Now more than ever bacteria are becoming pros at being resistant to antibiotics. Yet, how exactly does this occur? One major way would be by mutations. Mutations can occur in anything that has DNA, but in this instance, it would specifically be bacteria. Mutations happen in specific genes and whatever that gene produces can be targeted by antibiotics. For example, fluoroquinolones are a group of antibiotics whose target protein is an enzyme called DNA gyrase (helps to prevent coiling after DNA has been separated during replication). Now if a mutation occurs on the gene that produces DNA gyrase, the fluoroquinolones won’t be able to bind properly causing an excess growth of bacteria.
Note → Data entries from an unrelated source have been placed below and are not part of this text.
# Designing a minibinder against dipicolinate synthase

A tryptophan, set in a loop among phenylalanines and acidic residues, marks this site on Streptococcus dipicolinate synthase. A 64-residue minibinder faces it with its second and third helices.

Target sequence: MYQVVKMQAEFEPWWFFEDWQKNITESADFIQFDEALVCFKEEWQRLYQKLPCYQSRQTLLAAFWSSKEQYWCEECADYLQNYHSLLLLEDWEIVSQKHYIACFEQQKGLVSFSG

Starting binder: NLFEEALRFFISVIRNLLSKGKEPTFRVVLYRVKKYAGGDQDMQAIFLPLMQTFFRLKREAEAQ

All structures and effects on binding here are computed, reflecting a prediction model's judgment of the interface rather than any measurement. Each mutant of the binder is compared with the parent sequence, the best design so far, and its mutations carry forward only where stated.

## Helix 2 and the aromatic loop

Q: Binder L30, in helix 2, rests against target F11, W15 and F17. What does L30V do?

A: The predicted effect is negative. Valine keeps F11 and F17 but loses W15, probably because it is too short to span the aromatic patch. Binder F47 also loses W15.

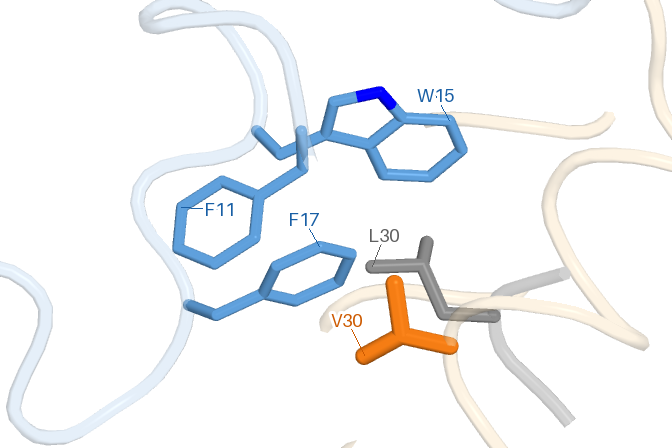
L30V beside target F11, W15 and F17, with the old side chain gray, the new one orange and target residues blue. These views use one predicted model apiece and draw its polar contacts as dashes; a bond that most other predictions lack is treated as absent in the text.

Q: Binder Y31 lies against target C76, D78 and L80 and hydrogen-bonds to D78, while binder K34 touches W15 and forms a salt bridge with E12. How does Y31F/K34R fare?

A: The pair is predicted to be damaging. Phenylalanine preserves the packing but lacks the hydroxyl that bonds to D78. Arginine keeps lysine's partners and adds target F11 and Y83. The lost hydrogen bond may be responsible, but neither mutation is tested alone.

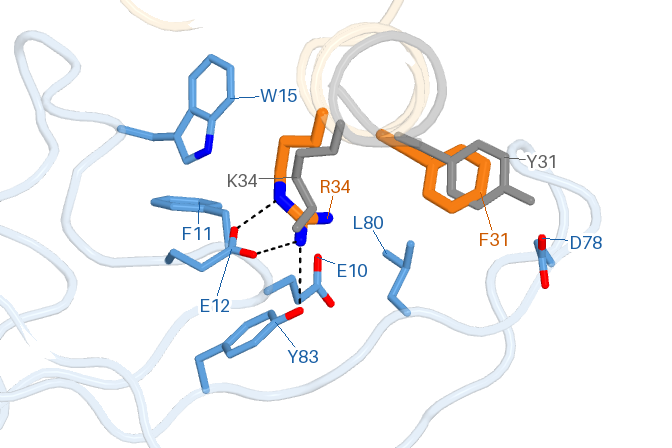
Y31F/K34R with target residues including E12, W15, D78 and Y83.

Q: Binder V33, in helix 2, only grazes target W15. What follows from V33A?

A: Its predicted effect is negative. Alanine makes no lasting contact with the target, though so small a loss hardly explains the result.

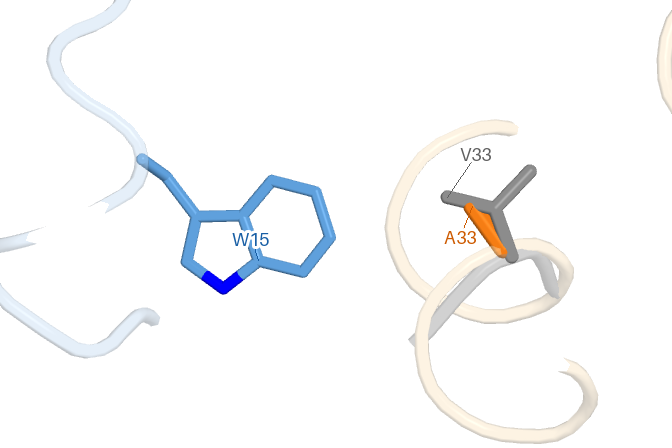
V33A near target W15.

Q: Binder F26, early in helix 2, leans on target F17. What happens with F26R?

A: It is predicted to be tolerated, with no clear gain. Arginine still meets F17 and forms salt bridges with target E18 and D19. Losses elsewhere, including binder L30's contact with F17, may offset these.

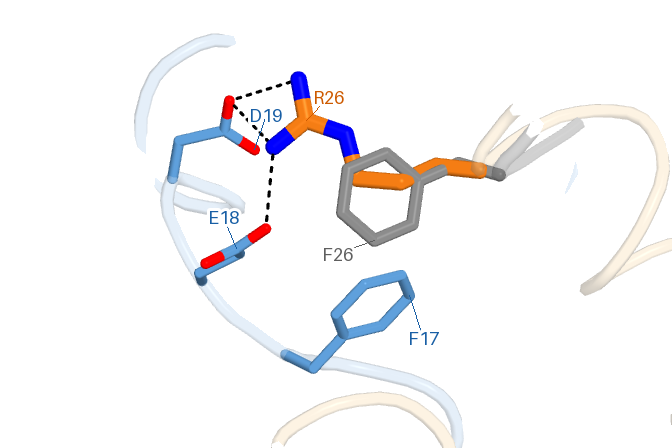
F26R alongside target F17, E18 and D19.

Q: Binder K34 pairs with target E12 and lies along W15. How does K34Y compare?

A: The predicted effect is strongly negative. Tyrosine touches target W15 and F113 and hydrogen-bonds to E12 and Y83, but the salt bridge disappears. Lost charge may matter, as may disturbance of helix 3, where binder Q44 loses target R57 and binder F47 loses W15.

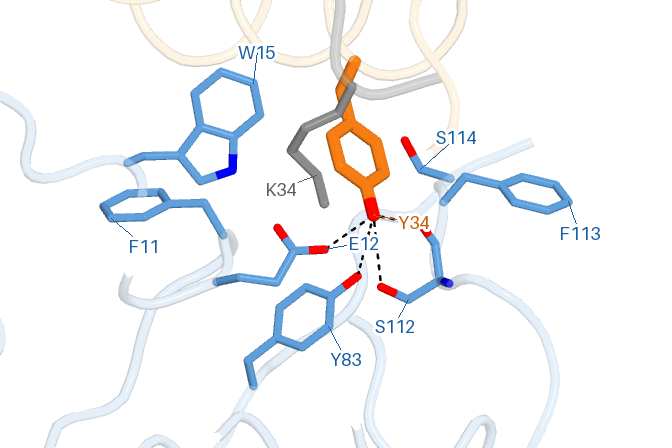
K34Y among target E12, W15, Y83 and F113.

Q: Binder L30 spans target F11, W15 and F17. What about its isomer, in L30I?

So that’s just one bacteria that has this mutation. How would that small event contribute to antibiotic resistance? Well, bacteria can exchange these mutations. There are three main ways of transportation: conjugation, transformation, and transduction. Conjugation occurs when two bacterial cells are close in proximity. When they are close a pilus (a long hair-like structure) is formed between them. The new resistant gene in their DNA replicates and goes into the other bacteria through the pilus. Transformation happens when a bacteria dies and the mutated DNA is released causing it to be free-floating. Another bacteria can salvage this DNA as its own. Lastly, transduction occurs when a bacteriophage (a virus) infects a bacteria taking up some of its DNA. This DNA may include the mutated gene. When the bacteria dies it will release the bacteriophage which will then go on to infect other bacteria. When infecting other bacteria it will take the previous DNA with it.
With all of this taking place, antibiotics are getting harder to administer each year due to the bacteria’s savvy techniques. While we can appreciate these cool techniques, they certainly don’t benefit us in the long run.